*** Opening Source data ***
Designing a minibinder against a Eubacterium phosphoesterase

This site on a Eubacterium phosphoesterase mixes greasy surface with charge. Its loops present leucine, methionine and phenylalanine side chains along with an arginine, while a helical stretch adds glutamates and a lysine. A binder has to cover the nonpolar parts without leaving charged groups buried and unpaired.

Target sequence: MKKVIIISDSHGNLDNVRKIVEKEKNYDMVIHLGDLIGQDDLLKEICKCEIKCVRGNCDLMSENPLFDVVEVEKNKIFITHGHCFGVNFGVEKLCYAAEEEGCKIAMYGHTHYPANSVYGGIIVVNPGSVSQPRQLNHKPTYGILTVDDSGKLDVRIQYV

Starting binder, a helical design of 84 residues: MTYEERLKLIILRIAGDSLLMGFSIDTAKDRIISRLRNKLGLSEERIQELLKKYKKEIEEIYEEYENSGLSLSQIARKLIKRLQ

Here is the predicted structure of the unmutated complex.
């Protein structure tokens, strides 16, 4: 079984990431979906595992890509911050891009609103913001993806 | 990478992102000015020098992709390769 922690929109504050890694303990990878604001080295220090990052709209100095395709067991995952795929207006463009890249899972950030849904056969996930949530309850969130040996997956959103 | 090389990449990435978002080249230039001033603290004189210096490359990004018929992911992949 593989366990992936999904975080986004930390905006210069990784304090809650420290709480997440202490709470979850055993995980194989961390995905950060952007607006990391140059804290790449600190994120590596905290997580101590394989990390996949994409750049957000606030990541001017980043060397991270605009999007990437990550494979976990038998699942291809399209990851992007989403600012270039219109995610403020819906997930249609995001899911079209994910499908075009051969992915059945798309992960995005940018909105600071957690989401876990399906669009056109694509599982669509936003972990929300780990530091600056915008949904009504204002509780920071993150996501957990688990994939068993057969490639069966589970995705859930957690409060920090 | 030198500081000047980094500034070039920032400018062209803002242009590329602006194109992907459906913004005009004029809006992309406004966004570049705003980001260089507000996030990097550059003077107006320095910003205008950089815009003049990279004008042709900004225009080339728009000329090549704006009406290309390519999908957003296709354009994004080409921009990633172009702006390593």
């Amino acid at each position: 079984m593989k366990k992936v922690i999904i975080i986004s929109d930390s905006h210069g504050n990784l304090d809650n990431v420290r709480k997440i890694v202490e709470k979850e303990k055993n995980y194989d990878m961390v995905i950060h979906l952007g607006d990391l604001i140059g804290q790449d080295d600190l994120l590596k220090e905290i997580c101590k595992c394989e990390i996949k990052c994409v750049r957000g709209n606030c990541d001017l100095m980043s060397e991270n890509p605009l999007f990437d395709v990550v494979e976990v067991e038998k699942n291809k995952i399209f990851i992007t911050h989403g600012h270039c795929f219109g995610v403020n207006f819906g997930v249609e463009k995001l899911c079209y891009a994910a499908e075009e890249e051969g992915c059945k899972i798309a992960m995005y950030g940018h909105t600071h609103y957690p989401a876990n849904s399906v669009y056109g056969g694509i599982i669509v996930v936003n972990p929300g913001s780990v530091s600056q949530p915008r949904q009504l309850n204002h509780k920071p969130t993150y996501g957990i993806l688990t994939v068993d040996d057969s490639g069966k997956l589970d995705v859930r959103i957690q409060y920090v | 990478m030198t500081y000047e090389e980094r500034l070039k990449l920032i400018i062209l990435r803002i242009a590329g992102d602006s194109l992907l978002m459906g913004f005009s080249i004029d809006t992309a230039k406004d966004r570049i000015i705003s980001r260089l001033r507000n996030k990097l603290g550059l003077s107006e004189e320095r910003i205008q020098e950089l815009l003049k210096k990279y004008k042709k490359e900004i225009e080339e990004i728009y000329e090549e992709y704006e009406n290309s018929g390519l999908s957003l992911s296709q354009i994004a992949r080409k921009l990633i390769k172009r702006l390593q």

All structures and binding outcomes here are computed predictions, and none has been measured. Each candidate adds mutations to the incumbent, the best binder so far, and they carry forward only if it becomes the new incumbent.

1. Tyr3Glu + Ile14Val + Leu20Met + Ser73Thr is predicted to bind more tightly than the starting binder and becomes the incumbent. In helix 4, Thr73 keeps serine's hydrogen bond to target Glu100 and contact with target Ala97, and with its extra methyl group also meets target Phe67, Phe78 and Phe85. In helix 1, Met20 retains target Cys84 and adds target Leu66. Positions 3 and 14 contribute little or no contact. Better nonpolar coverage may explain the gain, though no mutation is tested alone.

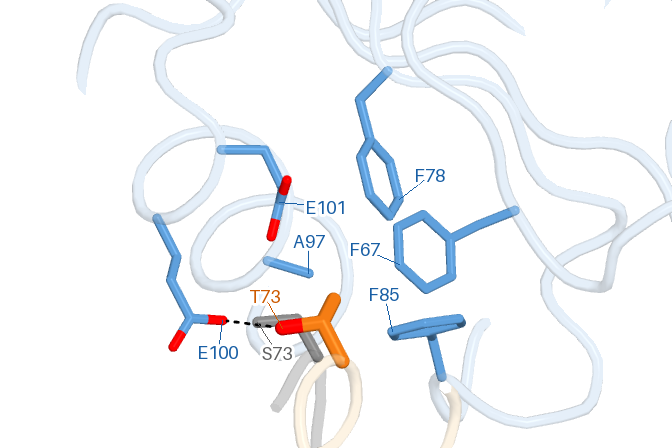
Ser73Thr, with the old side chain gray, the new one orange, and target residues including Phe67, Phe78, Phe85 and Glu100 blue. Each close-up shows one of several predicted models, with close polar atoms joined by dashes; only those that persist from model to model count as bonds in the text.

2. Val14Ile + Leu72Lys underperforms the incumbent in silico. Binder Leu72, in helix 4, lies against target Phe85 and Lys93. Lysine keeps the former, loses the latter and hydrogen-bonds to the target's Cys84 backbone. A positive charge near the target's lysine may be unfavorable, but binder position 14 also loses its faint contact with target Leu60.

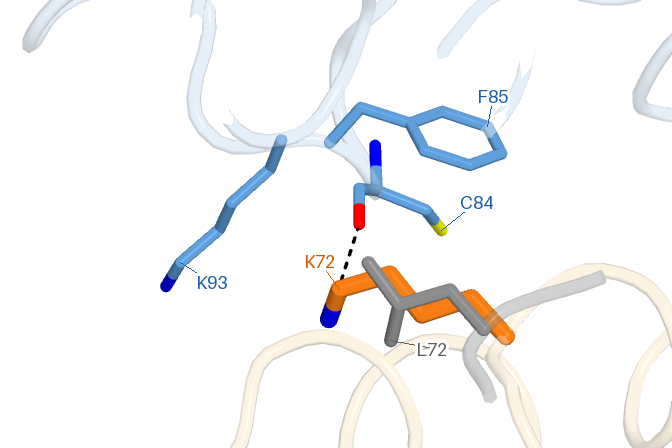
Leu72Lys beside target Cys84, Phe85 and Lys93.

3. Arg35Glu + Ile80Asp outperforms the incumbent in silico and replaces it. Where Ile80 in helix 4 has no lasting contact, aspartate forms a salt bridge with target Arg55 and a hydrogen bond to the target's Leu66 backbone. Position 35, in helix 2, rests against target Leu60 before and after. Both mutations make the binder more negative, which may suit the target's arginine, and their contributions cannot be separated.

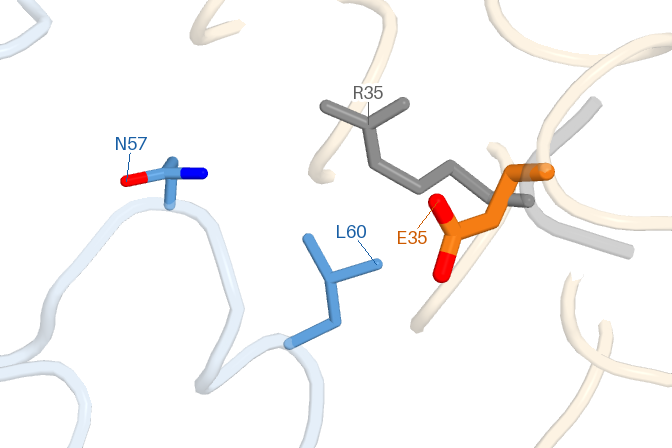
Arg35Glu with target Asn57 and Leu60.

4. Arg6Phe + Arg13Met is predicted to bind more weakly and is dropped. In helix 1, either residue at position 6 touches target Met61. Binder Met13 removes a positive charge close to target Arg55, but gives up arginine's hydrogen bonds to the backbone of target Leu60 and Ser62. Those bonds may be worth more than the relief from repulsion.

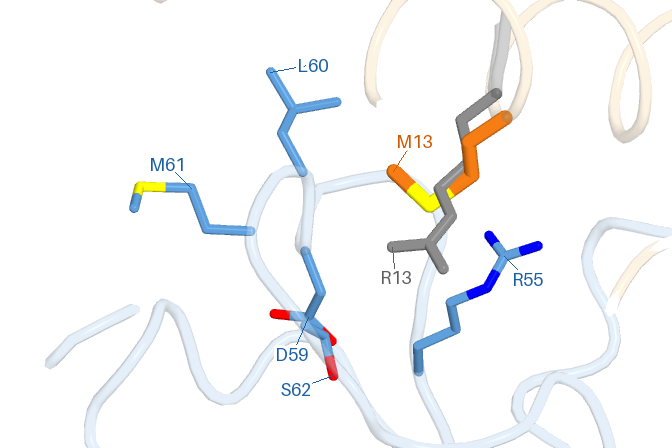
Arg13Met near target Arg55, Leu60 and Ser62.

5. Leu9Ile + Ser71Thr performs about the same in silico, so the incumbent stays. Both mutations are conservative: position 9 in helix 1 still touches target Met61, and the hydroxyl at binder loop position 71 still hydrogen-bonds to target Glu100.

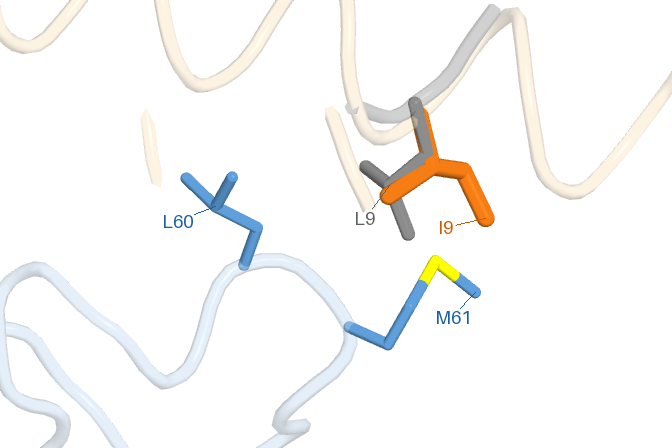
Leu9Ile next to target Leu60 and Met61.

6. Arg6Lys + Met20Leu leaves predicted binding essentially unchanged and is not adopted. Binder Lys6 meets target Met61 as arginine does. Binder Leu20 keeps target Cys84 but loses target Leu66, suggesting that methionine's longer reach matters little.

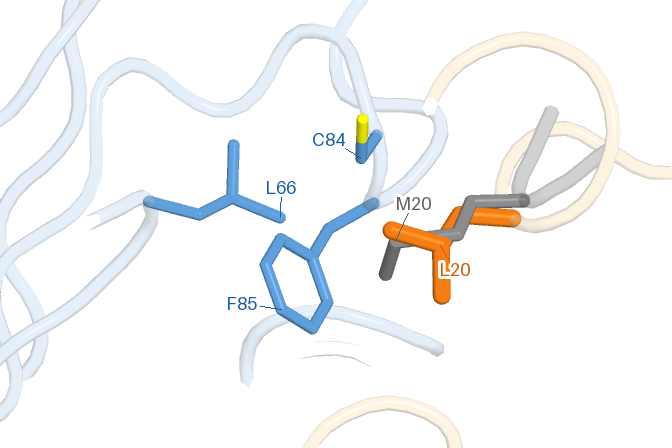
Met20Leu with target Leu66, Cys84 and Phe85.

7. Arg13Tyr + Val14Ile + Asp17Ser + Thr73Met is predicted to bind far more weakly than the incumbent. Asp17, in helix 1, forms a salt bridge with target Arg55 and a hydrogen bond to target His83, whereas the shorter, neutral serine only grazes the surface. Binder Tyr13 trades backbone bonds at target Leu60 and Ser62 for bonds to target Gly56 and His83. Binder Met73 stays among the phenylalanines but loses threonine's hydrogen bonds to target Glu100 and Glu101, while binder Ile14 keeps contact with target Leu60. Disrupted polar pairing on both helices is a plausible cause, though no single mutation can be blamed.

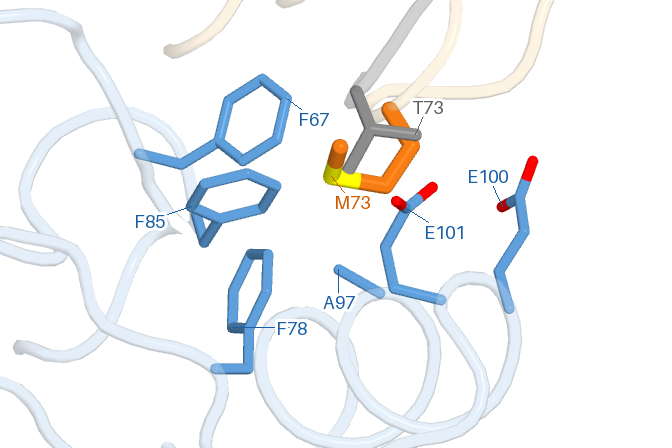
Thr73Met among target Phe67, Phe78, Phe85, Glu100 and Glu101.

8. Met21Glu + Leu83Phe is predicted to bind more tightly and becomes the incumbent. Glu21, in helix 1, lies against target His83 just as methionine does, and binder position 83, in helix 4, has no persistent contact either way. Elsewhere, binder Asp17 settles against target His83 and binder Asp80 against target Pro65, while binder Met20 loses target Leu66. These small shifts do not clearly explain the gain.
*** Closing Source data ***
# Instructions to follow
From the data above, pick out each line containing "helical" and copy it.

# Solution for this problem
This site on a Eubacterium phosphoesterase mixes greasy surface with charge. Its loops present leucine, methionine and phenylalanine side chains along with an arginine, while a helical stretch adds glutamates and a lysine. A binder has to cover the nonpolar parts without leaving charged groups buried and unpaired.
Starting binder, a helical design of 84 residues: MTYEERLKLIILRIAGDSLLMGFSIDTAKDRIISRLRNKLGLSEERIQELLKKYKKEIEEIYEEYENSGLSLSQIARKLIKRLQ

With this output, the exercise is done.